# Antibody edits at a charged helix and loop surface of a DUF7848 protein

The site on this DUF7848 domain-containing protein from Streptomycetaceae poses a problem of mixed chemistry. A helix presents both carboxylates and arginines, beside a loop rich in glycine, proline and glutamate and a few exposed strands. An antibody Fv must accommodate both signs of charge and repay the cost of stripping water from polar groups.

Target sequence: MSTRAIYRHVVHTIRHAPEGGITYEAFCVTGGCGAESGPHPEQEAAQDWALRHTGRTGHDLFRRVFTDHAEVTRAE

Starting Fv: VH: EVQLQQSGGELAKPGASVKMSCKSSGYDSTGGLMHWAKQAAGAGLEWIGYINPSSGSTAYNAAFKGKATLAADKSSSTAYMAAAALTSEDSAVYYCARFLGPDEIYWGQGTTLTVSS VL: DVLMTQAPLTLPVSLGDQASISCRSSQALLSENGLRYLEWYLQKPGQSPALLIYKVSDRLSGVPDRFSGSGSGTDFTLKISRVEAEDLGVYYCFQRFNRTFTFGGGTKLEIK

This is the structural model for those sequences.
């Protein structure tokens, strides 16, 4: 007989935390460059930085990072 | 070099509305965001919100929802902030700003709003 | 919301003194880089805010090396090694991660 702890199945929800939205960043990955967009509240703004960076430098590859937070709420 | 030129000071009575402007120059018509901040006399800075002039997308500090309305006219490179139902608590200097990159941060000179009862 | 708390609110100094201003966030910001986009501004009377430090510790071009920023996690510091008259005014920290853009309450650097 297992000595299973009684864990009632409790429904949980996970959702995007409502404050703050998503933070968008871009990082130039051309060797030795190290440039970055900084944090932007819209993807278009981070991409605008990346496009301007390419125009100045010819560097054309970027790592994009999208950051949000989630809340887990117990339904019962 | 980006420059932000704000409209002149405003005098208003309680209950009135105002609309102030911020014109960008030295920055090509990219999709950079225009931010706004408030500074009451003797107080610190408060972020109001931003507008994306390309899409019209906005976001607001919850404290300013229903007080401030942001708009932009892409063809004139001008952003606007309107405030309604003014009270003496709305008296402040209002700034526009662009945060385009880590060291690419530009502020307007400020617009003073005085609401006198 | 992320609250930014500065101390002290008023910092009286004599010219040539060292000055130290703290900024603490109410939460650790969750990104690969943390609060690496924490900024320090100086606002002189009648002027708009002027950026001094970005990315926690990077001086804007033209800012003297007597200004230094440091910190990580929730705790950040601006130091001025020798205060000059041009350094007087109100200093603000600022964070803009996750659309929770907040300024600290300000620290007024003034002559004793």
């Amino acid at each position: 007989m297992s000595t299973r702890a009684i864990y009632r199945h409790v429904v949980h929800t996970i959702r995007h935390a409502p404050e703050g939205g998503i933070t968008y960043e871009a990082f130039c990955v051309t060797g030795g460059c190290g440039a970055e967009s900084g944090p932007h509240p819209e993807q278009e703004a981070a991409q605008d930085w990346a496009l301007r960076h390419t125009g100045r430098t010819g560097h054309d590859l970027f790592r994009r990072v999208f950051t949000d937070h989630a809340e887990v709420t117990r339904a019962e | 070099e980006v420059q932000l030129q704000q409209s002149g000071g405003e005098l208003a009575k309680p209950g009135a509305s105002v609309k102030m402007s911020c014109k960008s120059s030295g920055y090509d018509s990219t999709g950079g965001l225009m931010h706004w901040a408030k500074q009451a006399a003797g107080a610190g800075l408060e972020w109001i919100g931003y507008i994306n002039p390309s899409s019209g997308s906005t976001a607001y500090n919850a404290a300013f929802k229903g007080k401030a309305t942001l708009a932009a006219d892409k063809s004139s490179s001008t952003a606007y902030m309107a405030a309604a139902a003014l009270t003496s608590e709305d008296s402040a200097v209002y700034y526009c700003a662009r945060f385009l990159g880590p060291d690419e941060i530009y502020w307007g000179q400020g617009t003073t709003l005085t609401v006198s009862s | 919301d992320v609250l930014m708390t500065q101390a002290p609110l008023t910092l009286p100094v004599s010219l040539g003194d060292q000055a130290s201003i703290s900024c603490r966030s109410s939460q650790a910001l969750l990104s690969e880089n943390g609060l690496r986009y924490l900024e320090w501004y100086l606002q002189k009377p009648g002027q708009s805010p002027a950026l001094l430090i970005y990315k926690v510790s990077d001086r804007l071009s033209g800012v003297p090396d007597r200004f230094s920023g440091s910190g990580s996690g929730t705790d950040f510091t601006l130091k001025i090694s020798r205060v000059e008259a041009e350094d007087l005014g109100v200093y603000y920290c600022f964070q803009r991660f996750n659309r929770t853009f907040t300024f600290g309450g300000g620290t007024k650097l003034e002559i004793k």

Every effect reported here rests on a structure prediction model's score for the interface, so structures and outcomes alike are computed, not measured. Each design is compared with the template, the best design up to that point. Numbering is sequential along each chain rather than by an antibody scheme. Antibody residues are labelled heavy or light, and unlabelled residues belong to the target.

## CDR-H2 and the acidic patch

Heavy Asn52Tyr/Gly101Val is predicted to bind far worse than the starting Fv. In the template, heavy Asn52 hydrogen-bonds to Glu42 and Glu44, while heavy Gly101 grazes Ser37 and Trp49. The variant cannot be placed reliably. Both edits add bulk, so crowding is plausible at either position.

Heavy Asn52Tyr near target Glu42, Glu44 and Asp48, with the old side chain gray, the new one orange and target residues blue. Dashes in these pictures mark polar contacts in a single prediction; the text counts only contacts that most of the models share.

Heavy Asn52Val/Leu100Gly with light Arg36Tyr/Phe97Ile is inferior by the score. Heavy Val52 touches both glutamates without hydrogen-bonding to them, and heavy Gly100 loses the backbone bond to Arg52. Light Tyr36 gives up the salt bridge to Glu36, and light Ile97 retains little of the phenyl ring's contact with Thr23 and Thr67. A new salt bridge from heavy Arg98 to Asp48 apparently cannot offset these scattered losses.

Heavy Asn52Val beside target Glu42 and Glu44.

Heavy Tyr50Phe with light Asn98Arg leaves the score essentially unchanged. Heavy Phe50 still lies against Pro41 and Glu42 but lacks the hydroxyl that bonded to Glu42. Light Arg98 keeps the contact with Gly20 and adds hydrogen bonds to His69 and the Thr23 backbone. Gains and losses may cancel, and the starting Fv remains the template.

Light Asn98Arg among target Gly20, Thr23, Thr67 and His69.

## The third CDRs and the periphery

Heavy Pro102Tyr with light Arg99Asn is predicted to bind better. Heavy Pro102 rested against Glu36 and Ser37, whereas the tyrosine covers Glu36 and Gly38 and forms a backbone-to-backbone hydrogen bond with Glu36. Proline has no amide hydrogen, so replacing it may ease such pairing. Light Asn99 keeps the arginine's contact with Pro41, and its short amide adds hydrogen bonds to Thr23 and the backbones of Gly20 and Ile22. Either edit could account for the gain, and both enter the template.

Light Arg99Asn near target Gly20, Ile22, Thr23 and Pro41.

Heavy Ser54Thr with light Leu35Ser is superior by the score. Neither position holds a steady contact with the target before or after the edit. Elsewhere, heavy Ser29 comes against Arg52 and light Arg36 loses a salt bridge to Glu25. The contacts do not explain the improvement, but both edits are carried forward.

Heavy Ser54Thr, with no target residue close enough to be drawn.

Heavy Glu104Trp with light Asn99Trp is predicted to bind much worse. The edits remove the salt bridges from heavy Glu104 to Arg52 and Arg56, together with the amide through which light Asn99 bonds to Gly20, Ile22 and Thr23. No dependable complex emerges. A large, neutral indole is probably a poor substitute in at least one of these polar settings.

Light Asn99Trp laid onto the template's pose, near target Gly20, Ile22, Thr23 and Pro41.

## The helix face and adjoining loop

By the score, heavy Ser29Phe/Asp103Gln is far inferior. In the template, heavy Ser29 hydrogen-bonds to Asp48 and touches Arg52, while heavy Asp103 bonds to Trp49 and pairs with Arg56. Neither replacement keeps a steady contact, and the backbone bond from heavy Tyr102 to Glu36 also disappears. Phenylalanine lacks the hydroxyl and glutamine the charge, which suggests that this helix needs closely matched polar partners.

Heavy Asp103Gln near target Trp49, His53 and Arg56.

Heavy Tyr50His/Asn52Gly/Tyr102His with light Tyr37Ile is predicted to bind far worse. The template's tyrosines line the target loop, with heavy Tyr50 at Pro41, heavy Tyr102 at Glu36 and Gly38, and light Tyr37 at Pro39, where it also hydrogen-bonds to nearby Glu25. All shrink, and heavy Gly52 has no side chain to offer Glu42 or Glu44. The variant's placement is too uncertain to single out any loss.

★ ★ ★ ★

= Activity =
Check the data for lines with "beside" and give only their number.

= Solution to the exercise =
2